Ada empat ketentuan yang NU terapkan dalam menggunakan metode rukyatul hilal. Sebagai berikut.
1. Jika hilal di bawah ufuk
Jika hilal masih di bawah ufuk atau minus di bawah 0 derajat, maka rukyah tidak lagi berlaku fardu kifayah. Hal ini mengingat hilal tidak mungkin dapat dilihat karena posisinya berada di bawah ufuk. Dengan begitu, secara otomatis berlaku istikmal, yaitu bulan sebelumnya digenapkan menjadi 30 hari.
"Apabila hilal berada di bawah ufuk berdasarkan minimal lima metode falak yang qath’iy, maka rukyah hilal tidak bersifat fardhu kifayah dan keputusannya adalah istikmal," tulis poin pertama (a) dalam Seputar Penentuan
Idul Fitri 1444 H.
2. Jika hilal teramati
Jika hilal dapat teramati dengan posisinya yang sudah mencapai kriteria imkan rukyah (visibilitas hilal, kemungkinan hilal bisa teramati) yang dipedomani oleh NU, maka kesaksian perukyat tersebut dapat diterima. Dengan begitu, bulan berlaku isbat. Artinya, bulan hanya berumur 29 hari dan esoknya sudah mulai bulan baru.
"Apabila hilal terukyah bil fi’li dan posisinya telah melebihi kriteria imkan rukyah Nahdlatul Ulama berdasarkan minimal lima metode falak yang qath’iy, maka kesaksian diterima dan berlaku isbat," lanjut poin kedua (b).
3. Jika hilal melebihi kriteria imkan rukyah
Jika hilal telah melebihi kriteria imkan rukyah yang dipedomani NU, tetapi hilal tidak teramati di seluruh titik di Indonesia, maka berlaku istikmal.
"Serupa dengan butir (b) di atas namun apabila hilal tidak terukyah bil fi’li maka berlaku istikmal," lanjut poin ketiga (c).

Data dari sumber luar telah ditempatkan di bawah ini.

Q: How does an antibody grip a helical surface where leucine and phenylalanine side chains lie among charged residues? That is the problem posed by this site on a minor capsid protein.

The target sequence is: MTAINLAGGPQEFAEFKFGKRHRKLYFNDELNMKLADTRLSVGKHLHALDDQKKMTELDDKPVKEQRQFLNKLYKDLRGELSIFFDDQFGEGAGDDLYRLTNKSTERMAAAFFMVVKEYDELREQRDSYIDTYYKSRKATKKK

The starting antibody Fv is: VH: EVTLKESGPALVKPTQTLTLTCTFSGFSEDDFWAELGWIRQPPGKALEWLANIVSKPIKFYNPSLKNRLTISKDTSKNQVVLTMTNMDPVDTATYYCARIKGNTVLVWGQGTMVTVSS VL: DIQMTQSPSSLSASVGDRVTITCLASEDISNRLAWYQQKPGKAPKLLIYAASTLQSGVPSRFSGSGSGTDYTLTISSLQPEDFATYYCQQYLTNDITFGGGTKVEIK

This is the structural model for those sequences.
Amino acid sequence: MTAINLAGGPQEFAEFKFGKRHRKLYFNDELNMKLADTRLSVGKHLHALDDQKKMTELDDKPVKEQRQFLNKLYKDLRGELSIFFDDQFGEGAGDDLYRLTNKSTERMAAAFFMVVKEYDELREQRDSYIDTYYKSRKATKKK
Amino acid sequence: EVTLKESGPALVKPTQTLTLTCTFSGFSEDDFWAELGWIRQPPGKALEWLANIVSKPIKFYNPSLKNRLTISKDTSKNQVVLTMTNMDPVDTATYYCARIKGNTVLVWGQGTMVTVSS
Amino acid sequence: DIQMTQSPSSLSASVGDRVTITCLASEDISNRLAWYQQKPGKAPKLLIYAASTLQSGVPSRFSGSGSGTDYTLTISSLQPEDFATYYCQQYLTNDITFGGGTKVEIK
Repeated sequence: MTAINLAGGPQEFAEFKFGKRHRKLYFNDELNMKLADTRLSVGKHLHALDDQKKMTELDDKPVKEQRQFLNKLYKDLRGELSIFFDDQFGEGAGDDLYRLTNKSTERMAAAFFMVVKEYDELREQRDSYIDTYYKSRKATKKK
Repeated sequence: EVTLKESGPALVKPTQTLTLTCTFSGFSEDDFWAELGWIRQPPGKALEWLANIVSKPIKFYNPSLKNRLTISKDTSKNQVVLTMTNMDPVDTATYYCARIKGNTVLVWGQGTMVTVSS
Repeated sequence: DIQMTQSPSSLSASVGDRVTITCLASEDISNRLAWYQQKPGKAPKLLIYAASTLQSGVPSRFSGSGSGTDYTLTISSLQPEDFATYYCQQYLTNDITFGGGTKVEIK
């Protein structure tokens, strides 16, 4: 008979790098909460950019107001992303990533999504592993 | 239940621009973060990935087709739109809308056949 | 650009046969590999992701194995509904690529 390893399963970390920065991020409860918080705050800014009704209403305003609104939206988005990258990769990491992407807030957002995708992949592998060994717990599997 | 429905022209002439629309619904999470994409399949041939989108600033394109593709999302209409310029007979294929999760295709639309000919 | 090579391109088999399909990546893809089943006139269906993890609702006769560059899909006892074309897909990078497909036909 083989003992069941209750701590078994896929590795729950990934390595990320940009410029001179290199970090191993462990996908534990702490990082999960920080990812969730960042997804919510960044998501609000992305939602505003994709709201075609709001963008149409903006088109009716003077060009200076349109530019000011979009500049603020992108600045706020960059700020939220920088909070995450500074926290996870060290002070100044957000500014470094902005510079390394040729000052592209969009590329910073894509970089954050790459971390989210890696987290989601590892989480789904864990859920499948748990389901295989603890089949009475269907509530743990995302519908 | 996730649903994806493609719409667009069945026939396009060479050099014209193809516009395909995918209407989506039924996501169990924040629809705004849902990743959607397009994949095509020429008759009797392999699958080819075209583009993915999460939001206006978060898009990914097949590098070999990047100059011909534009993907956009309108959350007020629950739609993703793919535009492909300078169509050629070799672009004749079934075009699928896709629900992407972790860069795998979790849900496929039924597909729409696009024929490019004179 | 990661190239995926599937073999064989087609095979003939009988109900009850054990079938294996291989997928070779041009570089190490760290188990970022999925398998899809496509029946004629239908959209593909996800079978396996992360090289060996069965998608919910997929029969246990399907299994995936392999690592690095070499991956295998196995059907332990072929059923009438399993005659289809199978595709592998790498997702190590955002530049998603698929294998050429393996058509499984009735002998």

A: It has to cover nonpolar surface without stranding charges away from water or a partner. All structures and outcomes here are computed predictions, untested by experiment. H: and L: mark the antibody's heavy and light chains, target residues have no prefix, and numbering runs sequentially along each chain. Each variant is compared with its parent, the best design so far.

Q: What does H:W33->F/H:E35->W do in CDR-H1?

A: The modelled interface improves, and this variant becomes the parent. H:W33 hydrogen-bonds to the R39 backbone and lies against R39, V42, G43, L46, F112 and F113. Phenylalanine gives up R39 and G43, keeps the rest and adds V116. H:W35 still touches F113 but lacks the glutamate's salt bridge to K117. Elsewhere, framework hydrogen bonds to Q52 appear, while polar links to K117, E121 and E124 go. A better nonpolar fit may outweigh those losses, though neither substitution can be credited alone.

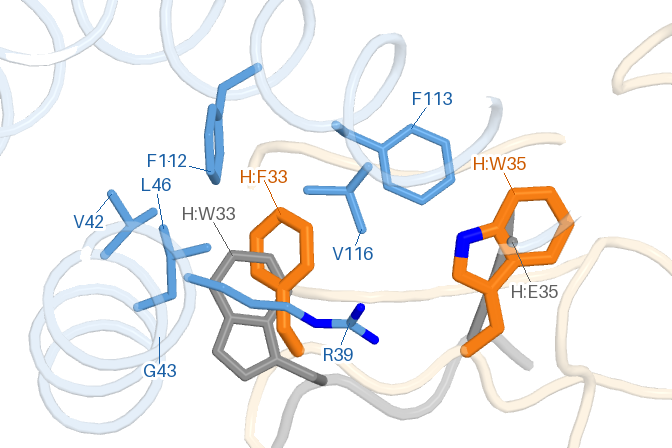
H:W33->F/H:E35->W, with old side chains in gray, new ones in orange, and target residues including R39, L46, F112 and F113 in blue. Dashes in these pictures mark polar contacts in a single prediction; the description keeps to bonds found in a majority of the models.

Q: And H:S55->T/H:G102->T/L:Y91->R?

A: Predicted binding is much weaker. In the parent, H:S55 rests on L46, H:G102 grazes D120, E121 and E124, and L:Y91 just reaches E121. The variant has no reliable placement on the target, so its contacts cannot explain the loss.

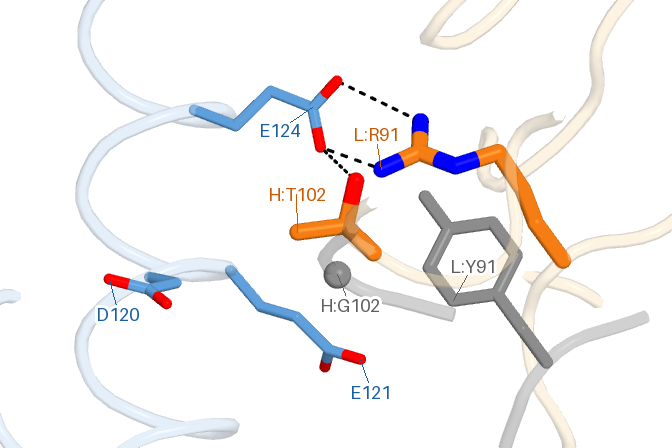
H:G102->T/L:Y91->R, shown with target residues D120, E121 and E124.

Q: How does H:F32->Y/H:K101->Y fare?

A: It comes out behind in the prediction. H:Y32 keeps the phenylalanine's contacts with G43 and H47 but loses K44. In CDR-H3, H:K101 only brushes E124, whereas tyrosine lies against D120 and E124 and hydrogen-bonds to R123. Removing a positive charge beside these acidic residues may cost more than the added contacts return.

4. Jika hilal sudah tinggi
Jika hilal sudah sangat tinggi, tetapi tidak teramati, secara hukum mestinya istikmal. Namun, jika berlaku istikmal akan berpotensi mengakibatkan umur bulan berikutnya hanya 28 hari. Karenanya, jika terjadi kondisi demikian, maka berlaku peniadaan istikmal, meskipun hilal tidak terlihat.
"Apabila posisi hilal telah demikian tinggi berdasarkan minimal lima metode falak yang qath’iy, tetapi tidak terukyah, sedangkan bulan Hijriah berikutnya berpotensi terpotong menjadi tinggal 28 hari apabila terjadi istikmal, maka berlaku nafyul ikmal (diabaikannya istikmal)," lanjut poin keempat (d).

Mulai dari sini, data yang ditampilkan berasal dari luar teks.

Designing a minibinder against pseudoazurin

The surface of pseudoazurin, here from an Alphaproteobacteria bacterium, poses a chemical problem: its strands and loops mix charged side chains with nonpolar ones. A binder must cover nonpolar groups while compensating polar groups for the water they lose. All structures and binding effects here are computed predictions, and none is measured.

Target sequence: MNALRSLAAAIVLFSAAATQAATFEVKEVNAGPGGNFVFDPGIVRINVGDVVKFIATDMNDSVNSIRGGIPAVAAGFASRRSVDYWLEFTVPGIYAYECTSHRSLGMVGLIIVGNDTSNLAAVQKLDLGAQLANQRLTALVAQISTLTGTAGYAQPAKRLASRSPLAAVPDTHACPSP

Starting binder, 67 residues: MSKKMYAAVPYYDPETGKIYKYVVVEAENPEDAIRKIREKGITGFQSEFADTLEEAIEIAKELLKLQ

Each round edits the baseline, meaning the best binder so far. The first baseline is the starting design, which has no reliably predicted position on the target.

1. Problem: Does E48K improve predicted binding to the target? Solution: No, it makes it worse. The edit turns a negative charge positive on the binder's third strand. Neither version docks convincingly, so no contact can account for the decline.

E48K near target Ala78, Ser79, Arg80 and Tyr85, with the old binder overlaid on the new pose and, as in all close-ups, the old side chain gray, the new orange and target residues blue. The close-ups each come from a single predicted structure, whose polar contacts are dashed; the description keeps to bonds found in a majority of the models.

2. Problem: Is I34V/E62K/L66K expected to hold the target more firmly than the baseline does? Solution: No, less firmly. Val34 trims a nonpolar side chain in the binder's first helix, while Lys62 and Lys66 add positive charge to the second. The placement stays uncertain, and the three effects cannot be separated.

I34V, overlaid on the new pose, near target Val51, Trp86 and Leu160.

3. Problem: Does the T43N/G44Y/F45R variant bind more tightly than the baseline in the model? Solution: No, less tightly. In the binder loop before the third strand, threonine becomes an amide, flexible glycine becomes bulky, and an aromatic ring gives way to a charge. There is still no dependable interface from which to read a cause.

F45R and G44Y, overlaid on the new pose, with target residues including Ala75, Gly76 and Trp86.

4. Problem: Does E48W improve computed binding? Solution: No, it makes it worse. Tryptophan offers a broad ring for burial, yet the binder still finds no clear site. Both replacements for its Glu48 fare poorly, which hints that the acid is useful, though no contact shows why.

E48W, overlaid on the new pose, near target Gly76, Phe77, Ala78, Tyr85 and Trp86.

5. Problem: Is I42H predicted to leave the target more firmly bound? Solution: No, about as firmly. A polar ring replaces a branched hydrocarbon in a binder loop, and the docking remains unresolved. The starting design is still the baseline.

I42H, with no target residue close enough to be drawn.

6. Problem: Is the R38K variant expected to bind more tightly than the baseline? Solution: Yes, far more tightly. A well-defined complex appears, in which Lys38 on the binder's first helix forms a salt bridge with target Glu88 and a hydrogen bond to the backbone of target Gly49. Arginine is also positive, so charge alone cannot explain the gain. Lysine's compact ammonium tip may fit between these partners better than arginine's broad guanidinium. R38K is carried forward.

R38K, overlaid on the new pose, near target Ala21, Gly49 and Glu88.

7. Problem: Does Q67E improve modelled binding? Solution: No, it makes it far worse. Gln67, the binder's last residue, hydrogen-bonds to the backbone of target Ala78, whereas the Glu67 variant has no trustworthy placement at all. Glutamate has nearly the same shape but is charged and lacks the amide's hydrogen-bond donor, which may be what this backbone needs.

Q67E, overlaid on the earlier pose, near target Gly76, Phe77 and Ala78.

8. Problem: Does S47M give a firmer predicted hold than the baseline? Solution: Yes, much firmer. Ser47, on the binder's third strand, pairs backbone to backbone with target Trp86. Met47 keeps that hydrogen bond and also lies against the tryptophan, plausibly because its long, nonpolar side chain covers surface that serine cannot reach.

Adapun kriteria imkan rukyah NU yang dipedomani pada saat ini adalah 3 derajat untuk tinggi hilal mar’ie dan 6,4 derajat untuk elongasi hilal hakiki yang berlaku wilayatul hukmi (wilayah hukum) Indonesia.
"Kriteria imkan rukyah Nahdlatul Ulama yang dipedomani Nahdlatul Ulama pada saat ini: tinggi hilal mar’ie minimal 3 derajat dan elongasi hilal haqiqy minimal 6,4 derajat yang berlaku wilayatul hukmi Indonesia," demikian bunyi penjelasan itu.